Здесь не принимали даже воры. Сунулся было за одним, прямо на вокзале его опытным взглядом приметив, тот долго петлял, заметив слежку, и он, отвыкнув, зазевался, оказался в ловушке, потом пришлось кровить кулаки, отбиваясь от насевшей своры карманников. Побитый, но живой, сдружился у пивнушки с таким же бомжом, и тот за бутылку пива приютил его на кладбище, где он и нашёл временное пристанище. Но правильно говорят, нет ничего постоянного, нежели временное.

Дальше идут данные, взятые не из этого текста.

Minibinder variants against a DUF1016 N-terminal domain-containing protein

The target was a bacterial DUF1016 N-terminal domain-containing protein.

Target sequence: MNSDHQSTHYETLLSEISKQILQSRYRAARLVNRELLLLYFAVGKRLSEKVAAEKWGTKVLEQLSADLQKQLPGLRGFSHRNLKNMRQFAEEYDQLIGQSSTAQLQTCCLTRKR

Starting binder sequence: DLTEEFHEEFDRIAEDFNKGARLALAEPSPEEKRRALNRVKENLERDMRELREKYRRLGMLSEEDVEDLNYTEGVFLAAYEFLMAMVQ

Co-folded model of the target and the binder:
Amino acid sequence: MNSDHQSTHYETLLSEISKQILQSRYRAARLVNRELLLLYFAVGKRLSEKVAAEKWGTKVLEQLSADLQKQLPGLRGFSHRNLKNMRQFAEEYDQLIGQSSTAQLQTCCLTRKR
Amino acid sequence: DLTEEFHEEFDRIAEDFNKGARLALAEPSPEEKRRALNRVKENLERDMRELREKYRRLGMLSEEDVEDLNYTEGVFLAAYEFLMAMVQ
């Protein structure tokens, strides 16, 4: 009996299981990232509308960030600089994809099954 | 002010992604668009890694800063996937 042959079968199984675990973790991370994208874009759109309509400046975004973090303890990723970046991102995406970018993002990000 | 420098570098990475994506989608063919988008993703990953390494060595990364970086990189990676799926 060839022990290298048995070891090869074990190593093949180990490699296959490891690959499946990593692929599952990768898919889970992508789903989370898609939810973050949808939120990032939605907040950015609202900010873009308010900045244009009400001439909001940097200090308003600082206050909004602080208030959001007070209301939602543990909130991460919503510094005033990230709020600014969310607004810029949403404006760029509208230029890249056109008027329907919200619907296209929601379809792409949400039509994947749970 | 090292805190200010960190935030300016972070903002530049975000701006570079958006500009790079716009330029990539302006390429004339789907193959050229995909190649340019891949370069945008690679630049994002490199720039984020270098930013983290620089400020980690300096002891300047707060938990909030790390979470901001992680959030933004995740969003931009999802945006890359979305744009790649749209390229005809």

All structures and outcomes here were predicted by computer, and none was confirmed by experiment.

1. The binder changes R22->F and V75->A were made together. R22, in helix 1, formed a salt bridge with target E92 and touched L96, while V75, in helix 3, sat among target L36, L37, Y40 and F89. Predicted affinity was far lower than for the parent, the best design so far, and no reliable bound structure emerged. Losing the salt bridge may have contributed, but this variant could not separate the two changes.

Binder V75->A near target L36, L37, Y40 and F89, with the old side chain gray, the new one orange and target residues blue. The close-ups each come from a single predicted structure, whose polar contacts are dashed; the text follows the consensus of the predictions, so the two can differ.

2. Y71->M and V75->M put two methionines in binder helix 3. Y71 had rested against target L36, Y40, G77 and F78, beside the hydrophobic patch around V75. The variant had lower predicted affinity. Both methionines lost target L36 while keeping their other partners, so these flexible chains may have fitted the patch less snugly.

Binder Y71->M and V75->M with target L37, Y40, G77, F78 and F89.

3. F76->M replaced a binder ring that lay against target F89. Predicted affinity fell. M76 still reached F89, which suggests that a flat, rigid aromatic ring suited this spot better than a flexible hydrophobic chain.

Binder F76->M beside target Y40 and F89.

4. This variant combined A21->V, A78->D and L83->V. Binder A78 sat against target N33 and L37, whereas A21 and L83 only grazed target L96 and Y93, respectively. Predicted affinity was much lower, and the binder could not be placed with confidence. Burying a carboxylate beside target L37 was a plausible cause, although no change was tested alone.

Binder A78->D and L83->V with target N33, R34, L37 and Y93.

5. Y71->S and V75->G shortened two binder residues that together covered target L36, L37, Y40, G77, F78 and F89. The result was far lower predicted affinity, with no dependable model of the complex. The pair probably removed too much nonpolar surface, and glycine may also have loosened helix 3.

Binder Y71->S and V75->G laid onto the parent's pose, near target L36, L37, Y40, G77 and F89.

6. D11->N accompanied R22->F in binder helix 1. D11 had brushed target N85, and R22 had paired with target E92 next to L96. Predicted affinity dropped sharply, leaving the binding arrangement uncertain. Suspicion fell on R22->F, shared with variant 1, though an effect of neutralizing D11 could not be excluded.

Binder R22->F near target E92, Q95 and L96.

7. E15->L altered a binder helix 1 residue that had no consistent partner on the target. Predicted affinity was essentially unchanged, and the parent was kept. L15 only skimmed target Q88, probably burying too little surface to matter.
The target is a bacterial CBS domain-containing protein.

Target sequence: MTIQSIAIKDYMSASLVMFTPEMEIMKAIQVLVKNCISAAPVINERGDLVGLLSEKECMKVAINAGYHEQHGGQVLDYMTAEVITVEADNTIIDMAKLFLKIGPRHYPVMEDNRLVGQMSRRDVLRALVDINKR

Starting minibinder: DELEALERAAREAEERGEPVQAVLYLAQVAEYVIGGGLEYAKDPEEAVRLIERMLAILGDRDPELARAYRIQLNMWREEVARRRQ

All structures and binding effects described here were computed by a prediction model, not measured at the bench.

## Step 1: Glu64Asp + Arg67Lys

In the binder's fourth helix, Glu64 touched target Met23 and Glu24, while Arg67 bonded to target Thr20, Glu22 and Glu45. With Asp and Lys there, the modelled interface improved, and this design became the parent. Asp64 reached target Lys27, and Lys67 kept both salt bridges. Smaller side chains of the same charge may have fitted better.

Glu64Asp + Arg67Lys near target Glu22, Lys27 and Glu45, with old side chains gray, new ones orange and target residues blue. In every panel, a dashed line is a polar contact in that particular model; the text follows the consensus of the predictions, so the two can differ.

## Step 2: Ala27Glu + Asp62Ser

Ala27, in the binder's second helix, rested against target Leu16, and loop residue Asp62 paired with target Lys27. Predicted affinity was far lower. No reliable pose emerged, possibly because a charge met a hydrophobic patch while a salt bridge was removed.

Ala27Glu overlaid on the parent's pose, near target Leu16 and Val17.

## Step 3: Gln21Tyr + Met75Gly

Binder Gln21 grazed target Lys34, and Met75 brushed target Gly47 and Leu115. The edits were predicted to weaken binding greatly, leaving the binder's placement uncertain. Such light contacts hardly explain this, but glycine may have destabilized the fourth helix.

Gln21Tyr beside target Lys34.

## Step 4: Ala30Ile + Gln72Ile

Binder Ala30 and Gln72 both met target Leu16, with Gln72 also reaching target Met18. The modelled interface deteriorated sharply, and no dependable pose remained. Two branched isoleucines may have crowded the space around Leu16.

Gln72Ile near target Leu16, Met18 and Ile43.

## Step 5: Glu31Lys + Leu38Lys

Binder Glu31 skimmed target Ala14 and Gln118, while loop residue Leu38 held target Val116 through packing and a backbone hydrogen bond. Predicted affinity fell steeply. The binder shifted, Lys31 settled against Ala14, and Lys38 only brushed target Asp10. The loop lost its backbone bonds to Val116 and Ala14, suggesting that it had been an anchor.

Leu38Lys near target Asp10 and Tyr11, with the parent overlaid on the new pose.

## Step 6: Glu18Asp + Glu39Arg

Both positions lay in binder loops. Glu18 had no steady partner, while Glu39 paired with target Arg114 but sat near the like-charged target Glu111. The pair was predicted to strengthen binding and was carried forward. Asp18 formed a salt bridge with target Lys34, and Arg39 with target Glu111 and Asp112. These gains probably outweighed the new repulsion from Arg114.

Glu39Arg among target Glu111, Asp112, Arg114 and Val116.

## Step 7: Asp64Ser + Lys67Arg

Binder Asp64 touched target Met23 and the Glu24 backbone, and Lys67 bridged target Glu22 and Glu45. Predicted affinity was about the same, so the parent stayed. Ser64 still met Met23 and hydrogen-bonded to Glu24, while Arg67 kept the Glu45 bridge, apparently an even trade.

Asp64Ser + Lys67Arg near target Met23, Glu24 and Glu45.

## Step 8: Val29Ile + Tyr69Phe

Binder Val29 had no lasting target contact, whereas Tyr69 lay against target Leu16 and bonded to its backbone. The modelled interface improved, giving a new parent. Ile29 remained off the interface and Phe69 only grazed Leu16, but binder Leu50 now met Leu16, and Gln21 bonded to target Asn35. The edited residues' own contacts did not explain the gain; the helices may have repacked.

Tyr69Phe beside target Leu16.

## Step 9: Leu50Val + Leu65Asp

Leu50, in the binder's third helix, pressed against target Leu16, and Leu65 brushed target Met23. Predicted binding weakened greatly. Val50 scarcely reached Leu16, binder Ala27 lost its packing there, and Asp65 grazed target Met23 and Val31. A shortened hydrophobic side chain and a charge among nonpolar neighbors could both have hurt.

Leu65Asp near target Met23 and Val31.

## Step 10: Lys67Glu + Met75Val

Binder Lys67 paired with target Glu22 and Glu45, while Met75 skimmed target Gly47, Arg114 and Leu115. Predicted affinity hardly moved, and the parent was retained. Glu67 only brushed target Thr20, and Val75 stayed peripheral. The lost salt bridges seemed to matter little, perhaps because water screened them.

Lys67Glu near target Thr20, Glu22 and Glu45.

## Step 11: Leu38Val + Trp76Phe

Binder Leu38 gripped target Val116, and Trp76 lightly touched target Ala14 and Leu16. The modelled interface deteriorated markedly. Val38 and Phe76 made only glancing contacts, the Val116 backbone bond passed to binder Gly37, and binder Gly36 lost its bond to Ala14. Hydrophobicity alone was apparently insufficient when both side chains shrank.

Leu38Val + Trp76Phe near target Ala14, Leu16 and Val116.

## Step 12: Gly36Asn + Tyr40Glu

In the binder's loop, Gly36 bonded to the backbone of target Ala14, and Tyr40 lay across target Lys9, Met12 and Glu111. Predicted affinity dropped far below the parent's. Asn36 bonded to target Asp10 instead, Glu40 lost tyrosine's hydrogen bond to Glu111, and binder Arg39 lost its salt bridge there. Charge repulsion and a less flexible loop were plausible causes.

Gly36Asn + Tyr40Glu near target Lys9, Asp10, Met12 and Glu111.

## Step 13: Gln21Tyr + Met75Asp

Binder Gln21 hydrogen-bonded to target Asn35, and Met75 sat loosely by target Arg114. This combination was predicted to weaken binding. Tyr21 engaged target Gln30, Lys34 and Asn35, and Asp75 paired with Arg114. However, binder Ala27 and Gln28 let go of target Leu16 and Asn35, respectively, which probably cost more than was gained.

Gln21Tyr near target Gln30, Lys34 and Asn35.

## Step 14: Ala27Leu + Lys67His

Огромным ростом, немереной силой и зычным голосом, если разозлить, приглянулся он местным могильщикам и закрепился в их печальной артели, дав обещание к алкоголю без надобности и сверх меры не притрагиваться, не халтурить и в работе. Других условий не имелось, а с этими он справлялся без натуги, благо по их, неведомо кем установленному обычаю, в воскресенье к вечеру обносили каждого копателя могил и похоронщика бутылкой водки: хошь пей, расслабляйся от тяжёлой недели, насмотревшись на горе и слёзы, хошь прячь на чёрный день до лучшего случая. Но таких, чтобы прятали, не находилось, наоборот, не хватало; братва садилась за общий стол тут же в землянке, где ютились, и начинался гульбан. Однако дисциплину держали, знали – в понедельник работы более всего, почему-то хоронили в тот день чаще обычного. Князеву на первых порах бутылки не хватало; принимая хмель, он тут же вспоминал Анюту на своих руках, её истерзанное в родильных муках тело и враз взрывалось всё внутри, рука сама тянулась к стакану и до тех пор не останавливалась, пока сам он не валился мертвецки пьяным на пол.